### ASSIGNED TASK
Your task is to write out exactly the lines from the line containing "Valine in place of Lys15 near" through the end of the records, inclusive at both ends.

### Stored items
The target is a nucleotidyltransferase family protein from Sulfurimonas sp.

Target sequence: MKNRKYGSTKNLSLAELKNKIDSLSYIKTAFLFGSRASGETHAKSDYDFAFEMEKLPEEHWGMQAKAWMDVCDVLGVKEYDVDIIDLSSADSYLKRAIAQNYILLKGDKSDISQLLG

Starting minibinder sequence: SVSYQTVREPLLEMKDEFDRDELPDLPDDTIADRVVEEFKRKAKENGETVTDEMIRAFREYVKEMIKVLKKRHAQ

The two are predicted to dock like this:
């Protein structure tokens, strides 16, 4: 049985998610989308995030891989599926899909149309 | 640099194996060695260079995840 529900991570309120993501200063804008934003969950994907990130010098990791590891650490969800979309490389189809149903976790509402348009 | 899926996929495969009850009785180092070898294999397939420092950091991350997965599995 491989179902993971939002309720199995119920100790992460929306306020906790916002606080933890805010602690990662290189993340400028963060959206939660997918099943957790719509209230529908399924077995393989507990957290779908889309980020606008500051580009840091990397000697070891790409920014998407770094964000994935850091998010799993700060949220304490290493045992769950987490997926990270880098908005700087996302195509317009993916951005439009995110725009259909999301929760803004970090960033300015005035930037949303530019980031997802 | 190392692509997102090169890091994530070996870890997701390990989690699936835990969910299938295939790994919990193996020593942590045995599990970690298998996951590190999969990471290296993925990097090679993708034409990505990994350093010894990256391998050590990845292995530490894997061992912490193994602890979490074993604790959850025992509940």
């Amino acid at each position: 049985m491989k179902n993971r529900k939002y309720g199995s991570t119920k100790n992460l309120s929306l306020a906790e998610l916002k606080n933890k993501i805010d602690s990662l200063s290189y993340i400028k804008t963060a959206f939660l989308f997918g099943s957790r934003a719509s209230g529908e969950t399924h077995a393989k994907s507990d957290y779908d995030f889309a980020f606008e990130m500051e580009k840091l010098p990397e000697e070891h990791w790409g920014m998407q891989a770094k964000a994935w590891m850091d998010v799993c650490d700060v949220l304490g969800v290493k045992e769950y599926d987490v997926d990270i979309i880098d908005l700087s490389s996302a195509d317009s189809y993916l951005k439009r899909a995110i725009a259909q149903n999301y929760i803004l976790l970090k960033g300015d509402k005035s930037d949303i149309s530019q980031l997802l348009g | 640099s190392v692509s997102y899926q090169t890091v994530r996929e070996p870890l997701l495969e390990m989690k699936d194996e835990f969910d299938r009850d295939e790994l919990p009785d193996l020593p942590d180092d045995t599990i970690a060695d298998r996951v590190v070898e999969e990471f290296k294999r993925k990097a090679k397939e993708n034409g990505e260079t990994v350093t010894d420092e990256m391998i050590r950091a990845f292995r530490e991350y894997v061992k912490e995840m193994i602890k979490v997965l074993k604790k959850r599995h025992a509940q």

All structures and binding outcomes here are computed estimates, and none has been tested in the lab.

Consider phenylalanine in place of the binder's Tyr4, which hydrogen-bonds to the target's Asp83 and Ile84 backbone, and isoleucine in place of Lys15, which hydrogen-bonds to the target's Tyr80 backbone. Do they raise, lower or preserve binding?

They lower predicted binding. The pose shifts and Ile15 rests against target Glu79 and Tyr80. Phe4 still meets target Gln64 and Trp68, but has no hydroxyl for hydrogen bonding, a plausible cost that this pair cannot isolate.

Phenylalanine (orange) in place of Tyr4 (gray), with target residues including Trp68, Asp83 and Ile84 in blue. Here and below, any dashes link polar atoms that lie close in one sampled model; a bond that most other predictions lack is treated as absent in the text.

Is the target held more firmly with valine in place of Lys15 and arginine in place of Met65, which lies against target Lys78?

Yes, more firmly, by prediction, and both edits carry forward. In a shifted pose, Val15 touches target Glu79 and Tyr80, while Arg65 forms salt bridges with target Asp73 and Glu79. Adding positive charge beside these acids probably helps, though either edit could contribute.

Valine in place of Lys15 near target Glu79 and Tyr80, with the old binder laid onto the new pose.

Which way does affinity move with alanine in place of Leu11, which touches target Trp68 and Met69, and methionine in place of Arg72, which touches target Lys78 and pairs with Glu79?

### FINAL ANSWER
Valine in place of Lys15 near target Glu79 and Tyr80, with the old binder laid onto the new pose.

Which way does affinity move with alanine in place of Leu11, which touches target Trp68 and Met69, and methionine in place of Arg72, which touches target Lys78 and pairs with Glu79?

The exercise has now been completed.